- [WORK ITEM]: Please copy every record below exactly, but leave the pictures out.

START THE DATA

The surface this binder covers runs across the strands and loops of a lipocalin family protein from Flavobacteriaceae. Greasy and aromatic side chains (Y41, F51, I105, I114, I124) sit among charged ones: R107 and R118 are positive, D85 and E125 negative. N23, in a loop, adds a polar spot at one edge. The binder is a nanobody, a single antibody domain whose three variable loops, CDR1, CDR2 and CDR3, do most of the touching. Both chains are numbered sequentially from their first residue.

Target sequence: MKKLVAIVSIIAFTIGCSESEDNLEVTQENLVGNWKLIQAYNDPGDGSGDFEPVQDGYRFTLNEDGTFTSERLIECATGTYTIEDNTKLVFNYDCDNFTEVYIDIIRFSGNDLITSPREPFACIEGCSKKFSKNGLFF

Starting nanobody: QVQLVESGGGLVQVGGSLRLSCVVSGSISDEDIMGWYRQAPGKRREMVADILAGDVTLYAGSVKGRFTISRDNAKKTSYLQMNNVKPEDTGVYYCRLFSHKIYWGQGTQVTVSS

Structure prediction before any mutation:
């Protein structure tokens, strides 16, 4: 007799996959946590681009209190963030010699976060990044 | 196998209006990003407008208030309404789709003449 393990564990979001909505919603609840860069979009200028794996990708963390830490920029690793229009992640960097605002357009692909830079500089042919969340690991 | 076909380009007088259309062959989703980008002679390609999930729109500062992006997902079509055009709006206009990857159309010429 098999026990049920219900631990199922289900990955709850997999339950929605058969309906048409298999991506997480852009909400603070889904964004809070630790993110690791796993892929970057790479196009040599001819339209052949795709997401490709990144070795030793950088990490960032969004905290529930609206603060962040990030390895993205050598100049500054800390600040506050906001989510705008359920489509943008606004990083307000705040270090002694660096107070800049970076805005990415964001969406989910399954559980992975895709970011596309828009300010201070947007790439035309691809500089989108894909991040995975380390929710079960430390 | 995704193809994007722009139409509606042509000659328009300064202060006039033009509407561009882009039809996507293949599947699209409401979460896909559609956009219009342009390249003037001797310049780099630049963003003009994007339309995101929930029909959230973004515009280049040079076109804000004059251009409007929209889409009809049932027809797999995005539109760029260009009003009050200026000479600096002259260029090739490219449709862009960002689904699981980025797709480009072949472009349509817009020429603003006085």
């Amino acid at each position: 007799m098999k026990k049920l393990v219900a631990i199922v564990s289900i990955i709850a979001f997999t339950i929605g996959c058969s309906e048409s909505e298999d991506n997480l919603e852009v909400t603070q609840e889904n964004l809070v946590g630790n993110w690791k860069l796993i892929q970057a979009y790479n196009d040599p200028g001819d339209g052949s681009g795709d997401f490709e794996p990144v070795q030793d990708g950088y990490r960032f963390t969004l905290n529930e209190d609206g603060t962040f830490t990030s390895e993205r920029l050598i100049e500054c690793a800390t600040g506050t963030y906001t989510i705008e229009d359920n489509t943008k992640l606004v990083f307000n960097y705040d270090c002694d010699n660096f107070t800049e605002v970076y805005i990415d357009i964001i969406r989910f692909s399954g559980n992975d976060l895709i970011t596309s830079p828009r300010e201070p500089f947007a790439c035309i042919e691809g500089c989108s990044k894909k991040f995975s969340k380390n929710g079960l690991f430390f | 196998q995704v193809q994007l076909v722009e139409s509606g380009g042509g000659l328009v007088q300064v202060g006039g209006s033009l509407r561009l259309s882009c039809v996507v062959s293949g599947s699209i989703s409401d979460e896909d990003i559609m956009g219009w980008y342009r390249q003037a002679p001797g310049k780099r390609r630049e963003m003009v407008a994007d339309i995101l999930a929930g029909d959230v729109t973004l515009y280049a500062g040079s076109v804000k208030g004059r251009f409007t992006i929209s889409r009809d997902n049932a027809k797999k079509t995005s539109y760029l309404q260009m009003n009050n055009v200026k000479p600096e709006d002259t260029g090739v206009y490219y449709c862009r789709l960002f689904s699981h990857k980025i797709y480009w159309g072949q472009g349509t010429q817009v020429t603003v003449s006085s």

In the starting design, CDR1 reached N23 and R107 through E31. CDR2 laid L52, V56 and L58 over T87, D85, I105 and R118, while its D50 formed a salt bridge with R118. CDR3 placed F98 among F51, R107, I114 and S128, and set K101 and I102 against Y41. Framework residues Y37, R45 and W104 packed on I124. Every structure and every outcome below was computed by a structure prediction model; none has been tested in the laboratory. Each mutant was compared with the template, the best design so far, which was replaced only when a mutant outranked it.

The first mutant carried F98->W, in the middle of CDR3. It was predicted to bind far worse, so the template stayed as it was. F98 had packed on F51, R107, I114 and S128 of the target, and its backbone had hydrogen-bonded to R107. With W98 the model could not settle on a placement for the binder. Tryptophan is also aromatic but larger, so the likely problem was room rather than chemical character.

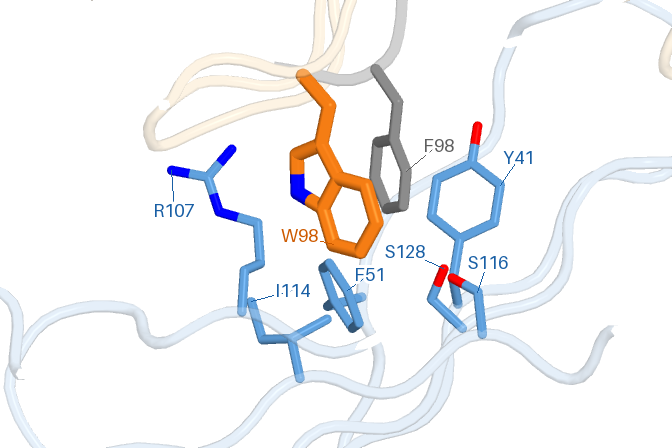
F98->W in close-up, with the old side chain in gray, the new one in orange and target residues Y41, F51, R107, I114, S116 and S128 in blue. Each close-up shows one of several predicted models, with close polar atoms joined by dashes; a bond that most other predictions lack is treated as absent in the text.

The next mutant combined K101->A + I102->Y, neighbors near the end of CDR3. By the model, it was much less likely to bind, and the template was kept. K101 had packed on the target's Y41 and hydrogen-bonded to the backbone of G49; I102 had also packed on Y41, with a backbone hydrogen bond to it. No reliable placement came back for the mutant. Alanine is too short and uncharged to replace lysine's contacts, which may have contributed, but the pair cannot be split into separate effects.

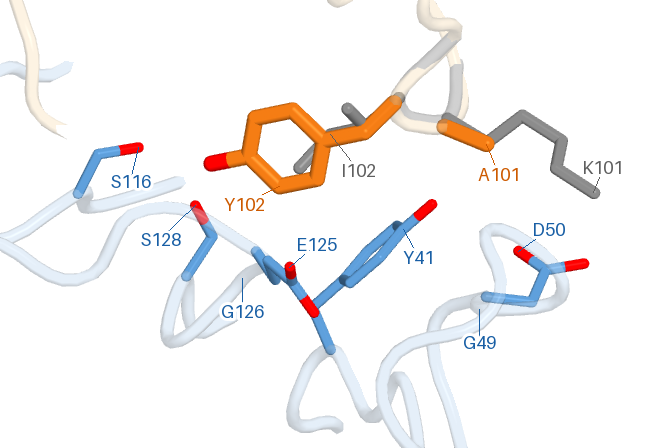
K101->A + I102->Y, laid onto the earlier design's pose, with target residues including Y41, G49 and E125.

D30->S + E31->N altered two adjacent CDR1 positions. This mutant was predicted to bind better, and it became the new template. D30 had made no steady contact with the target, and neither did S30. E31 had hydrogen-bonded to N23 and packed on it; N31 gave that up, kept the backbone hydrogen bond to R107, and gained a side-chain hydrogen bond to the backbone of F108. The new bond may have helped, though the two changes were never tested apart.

END THE DATA

- [TASK SOLUTION]:
The surface this binder covers runs across the strands and loops of a lipocalin family protein from Flavobacteriaceae. Greasy and aromatic side chains (Y41, F51, I105, I114, I124) sit among charged ones: R107 and R118 are positive, D85 and E125 negative. N23, in a loop, adds a polar spot at one edge. The binder is a nanobody, a single antibody domain whose three variable loops, CDR1, CDR2 and CDR3, do most of the touching. Both chains are numbered sequentially from their first residue.

Target sequence: MKKLVAIVSIIAFTIGCSESEDNLEVTQENLVGNWKLIQAYNDPGDGSGDFEPVQDGYRFTLNEDGTFTSERLIECATGTYTIEDNTKLVFNYDCDNFTEVYIDIIRFSGNDLITSPREPFACIEGCSKKFSKNGLFF

Starting nanobody: QVQLVESGGGLVQVGGSLRLSCVVSGSISDEDIMGWYRQAPGKRREMVADILAGDVTLYAGSVKGRFTISRDNAKKTSYLQMNNVKPEDTGVYYCRLFSHKIYWGQGTQVTVSS

Structure prediction before any mutation:
């Protein structure tokens, strides 16, 4: 007799996959946590681009209190963030010699976060990044 | 196998209006990003407008208030309404789709003449 393990564990979001909505919603609840860069979009200028794996990708963390830490920029690793229009992640960097605002357009692909830079500089042919969340690991 | 076909380009007088259309062959989703980008002679390609999930729109500062992006997902079509055009709006206009990857159309010429 098999026990049920219900631990199922289900990955709850997999339950929605058969309906048409298999991506997480852009909400603070889904964004809070630790993110690791796993892929970057790479196009040599001819339209052949795709997401490709990144070795030793950088990490960032969004905290529930609206603060962040990030390895993205050598100049500054800390600040506050906001989510705008359920489509943008606004990083307000705040270090002694660096107070800049970076805005990415964001969406989910399954559980992975895709970011596309828009300010201070947007790439035309691809500089989108894909991040995975380390929710079960430390 | 995704193809994007722009139409509606042509000659328009300064202060006039033009509407561009882009039809996507293949599947699209409401979460896909559609956009219009342009390249003037001797310049780099630049963003003009994007339309995101929930029909959230973004515009280049040079076109804000004059251009409007929209889409009809049932027809797999995005539109760029260009009003009050200026000479600096002259260029090739490219449709862009960002689904699981980025797709480009072949472009349509817009020429603003006085």
């Amino acid at each position: 007799m098999k026990k049920l393990v219900a631990i199922v564990s289900i990955i709850a979001f997999t339950i929605g996959c058969s309906e048409s909505e298999d991506n997480l919603e852009v909400t603070q609840e889904n964004l809070v946590g630790n993110w690791k860069l796993i892929q970057a979009y790479n196009d040599p200028g001819d339209g052949s681009g795709d997401f490709e794996p990144v070795q030793d990708g950088y990490r960032f963390t969004l905290n529930e209190d609206g603060t962040f830490t990030s390895e993205r920029l050598i100049e500054c690793a800390t600040g506050t963030y906001t989510i705008e229009d359920n489509t943008k992640l606004v990083f307000n960097y705040d270090c002694d010699n660096f107070t800049e605002v970076y805005i990415d357009i964001i969406r989910f692909s399954g559980n992975d976060l895709i970011t596309s830079p828009r300010e201070p500089f947007a790439c035309i042919e691809g500089c989108s990044k894909k991040f995975s969340k380390n929710g079960l690991f430390f | 196998q995704v193809q994007l076909v722009e139409s509606g380009g042509g000659l328009v007088q300064v202060g006039g209006s033009l509407r561009l259309s882009c039809v996507v062959s293949g599947s699209i989703s409401d979460e896909d990003i559609m956009g219009w980008y342009r390249q003037a002679p001797g310049k780099r390609r630049e963003m003009v407008a994007d339309i995101l999930a929930g029909d959230v729109t973004l515009y280049a500062g040079s076109v804000k208030g004059r251009f409007t992006i929209s889409r009809d997902n049932a027809k797999k079509t995005s539109y760029l309404q260009m009003n009050n055009v200026k000479p600096e709006d002259t260029g090739v206009y490219y449709c862009r789709l960002f689904s699981h990857k980025i797709y480009w159309g072949q472009g349509t010429q817009v020429t603003v003449s006085s």

In the starting design, CDR1 reached N23 and R107 through E31. CDR2 laid L52, V56 and L58 over T87, D85, I105 and R118, while its D50 formed a salt bridge with R118. CDR3 placed F98 among F51, R107, I114 and S128, and set K101 and I102 against Y41. Framework residues Y37, R45 and W104 packed on I124. Every structure and every outcome below was computed by a structure prediction model; none has been tested in the laboratory. Each mutant was compared with the template, the best design so far, which was replaced only when a mutant outranked it.

The first mutant carried F98->W, in the middle of CDR3. It was predicted to bind far worse, so the template stayed as it was. F98 had packed on F51, R107, I114 and S128 of the target, and its backbone had hydrogen-bonded to R107. With W98 the model could not settle on a placement for the binder. Tryptophan is also aromatic but larger, so the likely problem was room rather than chemical character.

F98->W in close-up, with the old side chain in gray, the new one in orange and target residues Y41, F51, R107, I114, S116 and S128 in blue. Each close-up shows one of several predicted models, with close polar atoms joined by dashes; a bond that most other predictions lack is treated as absent in the text.

The next mutant combined K101->A + I102->Y, neighbors near the end of CDR3. By the model, it was much less likely to bind, and the template was kept. K101 had packed on the target's Y41 and hydrogen-bonded to the backbone of G49; I102 had also packed on Y41, with a backbone hydrogen bond to it. No reliable placement came back for the mutant. Alanine is too short and uncharged to replace lysine's contacts, which may have contributed, but the pair cannot be split into separate effects.

K101->A + I102->Y, laid onto the earlier design's pose, with target residues including Y41, G49 and E125.

D30->S + E31->N altered two adjacent CDR1 positions. This mutant was predicted to bind better, and it became the new template. D30 had made no steady contact with the target, and neither did S30. E31 had hydrogen-bonded to N23 and packed on it; N31 gave that up, kept the backbone hydrogen bond to R107, and gained a side-chain hydrogen bond to the backbone of F108. The new bond may have helped, though the two changes were never tested apart.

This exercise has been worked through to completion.